§ **Activity**
Repeat exactly, please, the opening lines of the data below, through and including the line where "Co-folded model of" sits.

Entries taken from a collection:
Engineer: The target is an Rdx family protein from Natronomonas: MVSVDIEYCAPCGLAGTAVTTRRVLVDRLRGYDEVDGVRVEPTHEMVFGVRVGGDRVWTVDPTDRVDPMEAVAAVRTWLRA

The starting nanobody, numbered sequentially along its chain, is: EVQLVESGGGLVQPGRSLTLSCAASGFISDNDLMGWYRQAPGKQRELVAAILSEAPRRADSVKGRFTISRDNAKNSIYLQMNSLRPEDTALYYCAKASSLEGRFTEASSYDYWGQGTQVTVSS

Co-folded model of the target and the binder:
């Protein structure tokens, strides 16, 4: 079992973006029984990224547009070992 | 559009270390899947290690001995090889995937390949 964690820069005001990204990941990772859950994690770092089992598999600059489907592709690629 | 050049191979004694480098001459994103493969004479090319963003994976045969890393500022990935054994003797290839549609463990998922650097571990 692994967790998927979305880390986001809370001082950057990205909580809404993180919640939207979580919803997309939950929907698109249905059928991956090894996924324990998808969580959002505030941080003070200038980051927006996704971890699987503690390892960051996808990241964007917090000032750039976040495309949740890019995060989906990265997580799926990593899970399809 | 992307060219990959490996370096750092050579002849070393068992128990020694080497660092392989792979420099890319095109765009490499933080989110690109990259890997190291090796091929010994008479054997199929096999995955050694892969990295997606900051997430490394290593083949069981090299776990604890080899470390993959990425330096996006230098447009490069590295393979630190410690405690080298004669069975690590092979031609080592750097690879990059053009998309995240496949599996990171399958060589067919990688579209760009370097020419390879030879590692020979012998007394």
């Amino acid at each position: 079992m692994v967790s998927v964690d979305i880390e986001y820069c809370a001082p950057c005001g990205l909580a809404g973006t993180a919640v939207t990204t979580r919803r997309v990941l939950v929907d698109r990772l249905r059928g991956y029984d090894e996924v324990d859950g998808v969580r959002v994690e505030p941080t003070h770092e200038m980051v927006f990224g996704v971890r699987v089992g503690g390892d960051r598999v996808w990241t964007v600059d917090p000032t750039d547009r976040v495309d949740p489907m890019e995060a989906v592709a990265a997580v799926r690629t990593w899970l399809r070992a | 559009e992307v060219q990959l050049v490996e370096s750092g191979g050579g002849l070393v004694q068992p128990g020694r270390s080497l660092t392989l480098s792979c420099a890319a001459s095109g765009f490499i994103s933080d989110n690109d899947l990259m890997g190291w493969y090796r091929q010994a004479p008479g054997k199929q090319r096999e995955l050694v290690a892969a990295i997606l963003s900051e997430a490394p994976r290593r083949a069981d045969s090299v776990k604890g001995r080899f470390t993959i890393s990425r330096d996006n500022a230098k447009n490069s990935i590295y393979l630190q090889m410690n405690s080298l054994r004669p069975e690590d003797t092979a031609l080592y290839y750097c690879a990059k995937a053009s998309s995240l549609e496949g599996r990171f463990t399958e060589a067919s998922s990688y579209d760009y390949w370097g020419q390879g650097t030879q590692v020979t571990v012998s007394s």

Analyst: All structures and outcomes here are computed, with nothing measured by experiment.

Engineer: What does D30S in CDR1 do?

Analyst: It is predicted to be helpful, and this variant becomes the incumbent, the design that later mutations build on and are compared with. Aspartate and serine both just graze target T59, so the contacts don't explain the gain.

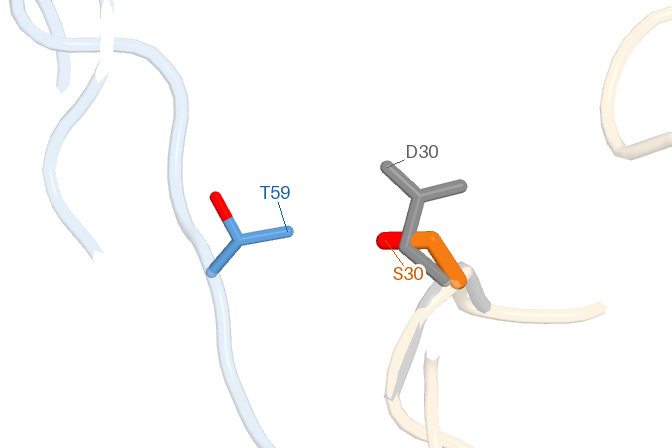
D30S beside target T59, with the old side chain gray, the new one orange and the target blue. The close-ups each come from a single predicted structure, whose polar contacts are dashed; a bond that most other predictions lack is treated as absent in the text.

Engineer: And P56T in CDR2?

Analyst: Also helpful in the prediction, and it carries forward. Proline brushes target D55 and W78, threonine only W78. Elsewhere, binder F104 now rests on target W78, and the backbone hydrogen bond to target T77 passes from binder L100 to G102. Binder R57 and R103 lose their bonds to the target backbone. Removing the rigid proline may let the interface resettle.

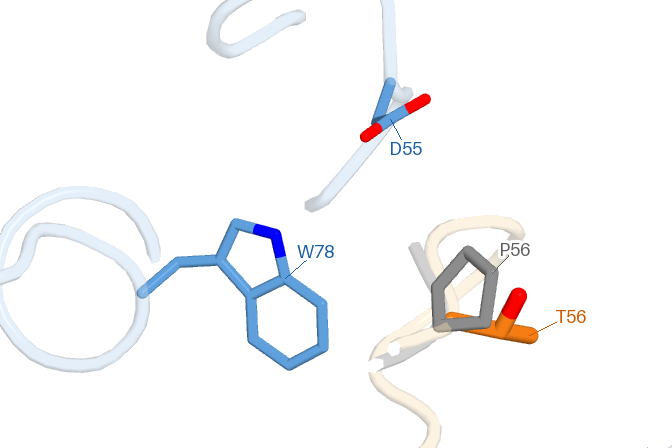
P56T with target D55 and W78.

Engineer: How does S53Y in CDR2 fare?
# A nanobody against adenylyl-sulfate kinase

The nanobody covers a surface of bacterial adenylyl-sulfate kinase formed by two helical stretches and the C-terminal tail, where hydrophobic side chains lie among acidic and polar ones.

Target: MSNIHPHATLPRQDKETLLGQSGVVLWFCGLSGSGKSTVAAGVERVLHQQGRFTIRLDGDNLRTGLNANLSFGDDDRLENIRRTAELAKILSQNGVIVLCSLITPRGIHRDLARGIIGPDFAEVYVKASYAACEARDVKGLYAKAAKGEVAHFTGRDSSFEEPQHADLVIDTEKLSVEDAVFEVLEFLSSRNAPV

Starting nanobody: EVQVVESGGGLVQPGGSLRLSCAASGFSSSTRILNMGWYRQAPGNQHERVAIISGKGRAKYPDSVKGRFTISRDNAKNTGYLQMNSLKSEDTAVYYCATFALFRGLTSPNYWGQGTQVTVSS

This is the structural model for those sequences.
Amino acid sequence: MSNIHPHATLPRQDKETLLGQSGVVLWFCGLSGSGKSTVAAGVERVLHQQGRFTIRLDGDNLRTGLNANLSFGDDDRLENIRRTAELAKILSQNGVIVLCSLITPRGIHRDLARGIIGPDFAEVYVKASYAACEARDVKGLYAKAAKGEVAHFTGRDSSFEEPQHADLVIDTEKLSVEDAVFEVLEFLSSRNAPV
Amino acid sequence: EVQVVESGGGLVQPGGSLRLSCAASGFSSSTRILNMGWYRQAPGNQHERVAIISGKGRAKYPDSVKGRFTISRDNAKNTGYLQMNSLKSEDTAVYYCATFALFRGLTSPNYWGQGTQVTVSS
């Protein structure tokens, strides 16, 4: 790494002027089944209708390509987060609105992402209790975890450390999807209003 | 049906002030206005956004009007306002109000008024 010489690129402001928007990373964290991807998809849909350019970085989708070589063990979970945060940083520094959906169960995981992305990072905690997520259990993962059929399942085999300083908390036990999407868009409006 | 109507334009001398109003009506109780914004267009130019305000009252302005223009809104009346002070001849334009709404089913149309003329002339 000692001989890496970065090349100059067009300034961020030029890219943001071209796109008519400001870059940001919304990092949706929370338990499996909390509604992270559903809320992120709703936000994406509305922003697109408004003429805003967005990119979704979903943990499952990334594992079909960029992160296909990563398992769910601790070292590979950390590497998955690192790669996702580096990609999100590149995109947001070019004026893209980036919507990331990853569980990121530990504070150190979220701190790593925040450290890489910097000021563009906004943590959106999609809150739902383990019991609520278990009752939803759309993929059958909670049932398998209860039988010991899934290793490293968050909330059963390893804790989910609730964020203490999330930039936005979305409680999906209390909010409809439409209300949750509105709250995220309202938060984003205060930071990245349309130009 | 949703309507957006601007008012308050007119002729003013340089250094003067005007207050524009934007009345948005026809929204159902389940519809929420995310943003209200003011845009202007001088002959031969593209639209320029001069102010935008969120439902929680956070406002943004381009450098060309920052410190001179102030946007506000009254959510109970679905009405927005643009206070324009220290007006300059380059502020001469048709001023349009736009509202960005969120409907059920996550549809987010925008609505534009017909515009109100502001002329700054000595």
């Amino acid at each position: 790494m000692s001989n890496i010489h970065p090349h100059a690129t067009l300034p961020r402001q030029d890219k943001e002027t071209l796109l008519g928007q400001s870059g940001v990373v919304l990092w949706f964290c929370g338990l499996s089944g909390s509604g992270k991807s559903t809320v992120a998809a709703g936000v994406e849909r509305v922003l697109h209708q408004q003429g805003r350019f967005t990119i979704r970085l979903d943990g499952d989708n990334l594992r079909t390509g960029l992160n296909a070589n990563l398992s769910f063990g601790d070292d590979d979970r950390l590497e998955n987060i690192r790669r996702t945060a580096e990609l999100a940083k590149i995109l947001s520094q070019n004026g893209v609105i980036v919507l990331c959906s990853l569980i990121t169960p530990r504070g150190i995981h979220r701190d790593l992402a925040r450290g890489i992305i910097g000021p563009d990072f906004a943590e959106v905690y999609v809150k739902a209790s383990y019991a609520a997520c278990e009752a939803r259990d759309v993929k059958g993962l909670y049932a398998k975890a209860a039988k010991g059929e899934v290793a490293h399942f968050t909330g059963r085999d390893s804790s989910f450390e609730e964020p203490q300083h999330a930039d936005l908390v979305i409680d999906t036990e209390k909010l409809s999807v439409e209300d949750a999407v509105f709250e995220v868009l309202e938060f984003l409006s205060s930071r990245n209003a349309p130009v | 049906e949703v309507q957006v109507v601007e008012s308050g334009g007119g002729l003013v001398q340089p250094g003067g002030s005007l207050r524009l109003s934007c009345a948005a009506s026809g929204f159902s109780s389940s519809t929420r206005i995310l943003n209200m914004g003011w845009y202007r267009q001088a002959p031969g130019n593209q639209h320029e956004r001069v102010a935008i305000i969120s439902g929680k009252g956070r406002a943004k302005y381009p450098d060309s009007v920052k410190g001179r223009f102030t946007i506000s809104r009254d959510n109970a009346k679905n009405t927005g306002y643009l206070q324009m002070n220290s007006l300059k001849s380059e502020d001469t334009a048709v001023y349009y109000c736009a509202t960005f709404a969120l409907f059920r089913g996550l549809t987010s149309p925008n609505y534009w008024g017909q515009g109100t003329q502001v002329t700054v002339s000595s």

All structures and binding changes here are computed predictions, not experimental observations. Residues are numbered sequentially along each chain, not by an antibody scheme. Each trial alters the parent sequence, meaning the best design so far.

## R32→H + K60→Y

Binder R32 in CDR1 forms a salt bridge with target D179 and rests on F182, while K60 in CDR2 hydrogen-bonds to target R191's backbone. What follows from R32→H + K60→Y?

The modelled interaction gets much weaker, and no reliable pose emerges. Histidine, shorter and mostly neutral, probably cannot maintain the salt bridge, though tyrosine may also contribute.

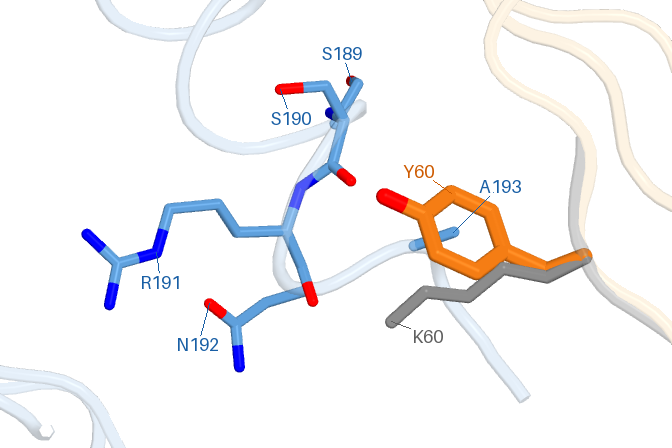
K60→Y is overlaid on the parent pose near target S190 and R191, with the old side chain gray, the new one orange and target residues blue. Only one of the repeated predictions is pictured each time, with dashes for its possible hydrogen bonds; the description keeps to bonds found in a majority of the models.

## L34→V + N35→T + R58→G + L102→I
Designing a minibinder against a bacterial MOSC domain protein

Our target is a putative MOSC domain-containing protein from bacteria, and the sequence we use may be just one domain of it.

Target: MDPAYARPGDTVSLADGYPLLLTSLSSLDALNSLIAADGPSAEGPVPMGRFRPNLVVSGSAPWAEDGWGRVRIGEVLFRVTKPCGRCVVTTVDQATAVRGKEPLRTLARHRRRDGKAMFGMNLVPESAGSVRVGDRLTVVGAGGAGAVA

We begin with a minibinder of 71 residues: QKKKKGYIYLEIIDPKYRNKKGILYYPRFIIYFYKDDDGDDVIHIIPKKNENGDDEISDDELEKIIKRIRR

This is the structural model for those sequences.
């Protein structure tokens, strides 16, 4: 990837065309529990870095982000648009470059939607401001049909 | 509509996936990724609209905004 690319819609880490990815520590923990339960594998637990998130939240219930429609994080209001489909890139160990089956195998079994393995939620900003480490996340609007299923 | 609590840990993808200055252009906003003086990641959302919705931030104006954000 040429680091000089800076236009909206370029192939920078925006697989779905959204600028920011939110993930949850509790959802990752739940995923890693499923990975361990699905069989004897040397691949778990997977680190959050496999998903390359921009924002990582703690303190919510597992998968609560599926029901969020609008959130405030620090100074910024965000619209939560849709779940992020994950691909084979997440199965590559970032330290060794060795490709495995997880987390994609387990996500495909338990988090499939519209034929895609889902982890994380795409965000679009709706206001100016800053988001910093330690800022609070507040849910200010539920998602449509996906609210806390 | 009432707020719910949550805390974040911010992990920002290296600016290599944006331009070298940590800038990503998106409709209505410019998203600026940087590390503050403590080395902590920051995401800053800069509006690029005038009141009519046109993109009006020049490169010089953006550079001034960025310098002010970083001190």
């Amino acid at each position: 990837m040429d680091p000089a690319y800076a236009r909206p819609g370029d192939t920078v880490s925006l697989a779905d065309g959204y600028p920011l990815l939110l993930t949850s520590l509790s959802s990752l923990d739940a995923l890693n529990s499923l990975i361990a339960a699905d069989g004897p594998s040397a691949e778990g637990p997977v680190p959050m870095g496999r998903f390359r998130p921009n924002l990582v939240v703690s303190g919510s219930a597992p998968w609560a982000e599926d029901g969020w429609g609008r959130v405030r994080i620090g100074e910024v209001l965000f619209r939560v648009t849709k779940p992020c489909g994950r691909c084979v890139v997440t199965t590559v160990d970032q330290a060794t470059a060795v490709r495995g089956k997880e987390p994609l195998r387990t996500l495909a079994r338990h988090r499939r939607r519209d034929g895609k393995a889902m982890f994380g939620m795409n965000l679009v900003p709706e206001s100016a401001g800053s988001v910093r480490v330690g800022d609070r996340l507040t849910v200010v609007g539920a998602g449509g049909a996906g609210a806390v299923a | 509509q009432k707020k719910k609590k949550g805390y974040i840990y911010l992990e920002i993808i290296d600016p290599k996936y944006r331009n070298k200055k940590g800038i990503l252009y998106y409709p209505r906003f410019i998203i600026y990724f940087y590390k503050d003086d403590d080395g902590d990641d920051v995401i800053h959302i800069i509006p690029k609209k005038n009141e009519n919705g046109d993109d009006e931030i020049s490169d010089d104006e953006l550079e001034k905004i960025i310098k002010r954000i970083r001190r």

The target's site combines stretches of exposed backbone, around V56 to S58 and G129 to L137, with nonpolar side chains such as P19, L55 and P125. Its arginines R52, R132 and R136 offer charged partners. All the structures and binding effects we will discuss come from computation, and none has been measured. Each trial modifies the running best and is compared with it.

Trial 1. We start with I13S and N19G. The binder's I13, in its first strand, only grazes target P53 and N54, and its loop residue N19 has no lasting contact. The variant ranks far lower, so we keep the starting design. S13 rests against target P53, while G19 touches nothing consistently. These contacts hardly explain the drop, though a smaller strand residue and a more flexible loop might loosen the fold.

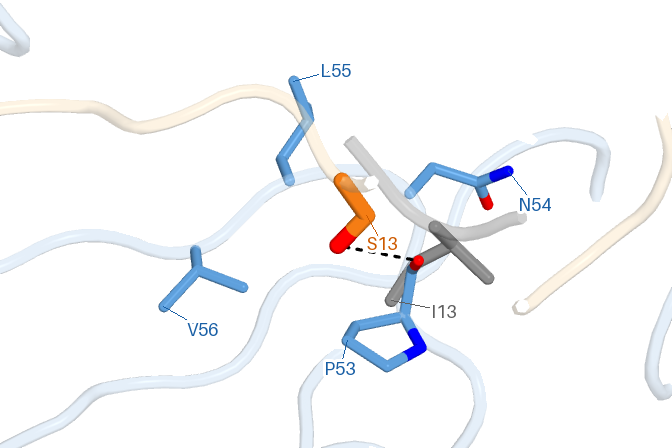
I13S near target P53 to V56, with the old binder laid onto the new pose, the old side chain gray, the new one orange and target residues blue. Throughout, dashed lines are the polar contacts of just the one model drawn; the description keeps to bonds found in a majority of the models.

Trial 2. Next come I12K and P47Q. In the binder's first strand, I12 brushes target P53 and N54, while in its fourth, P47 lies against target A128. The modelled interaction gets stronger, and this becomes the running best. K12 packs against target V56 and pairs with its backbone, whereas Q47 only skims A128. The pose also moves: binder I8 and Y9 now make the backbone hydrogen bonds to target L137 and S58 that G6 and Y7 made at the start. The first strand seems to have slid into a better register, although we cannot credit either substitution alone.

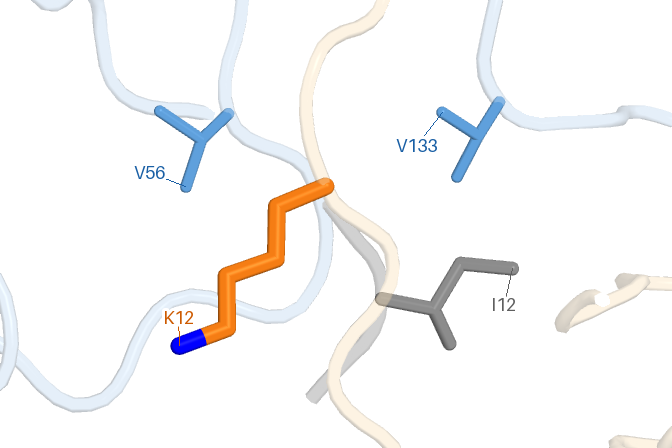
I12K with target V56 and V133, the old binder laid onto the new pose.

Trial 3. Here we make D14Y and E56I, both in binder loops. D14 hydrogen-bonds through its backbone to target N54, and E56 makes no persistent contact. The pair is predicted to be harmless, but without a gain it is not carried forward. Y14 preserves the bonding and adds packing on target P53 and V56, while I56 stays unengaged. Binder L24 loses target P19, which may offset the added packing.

§ **Solution for this problem**
Engineer: The target is an Rdx family protein from Natronomonas: MVSVDIEYCAPCGLAGTAVTTRRVLVDRLRGYDEVDGVRVEPTHEMVFGVRVGGDRVWTVDPTDRVDPMEAVAAVRTWLRA

The starting nanobody, numbered sequentially along its chain, is: EVQLVESGGGLVQPGRSLTLSCAASGFISDNDLMGWYRQAPGKQRELVAAILSEAPRRADSVKGRFTISRDNAKNSIYLQMNSLRPEDTALYYCAKASSLEGRFTEASSYDYWGQGTQVTVSS

Co-folded model of the target and the binder:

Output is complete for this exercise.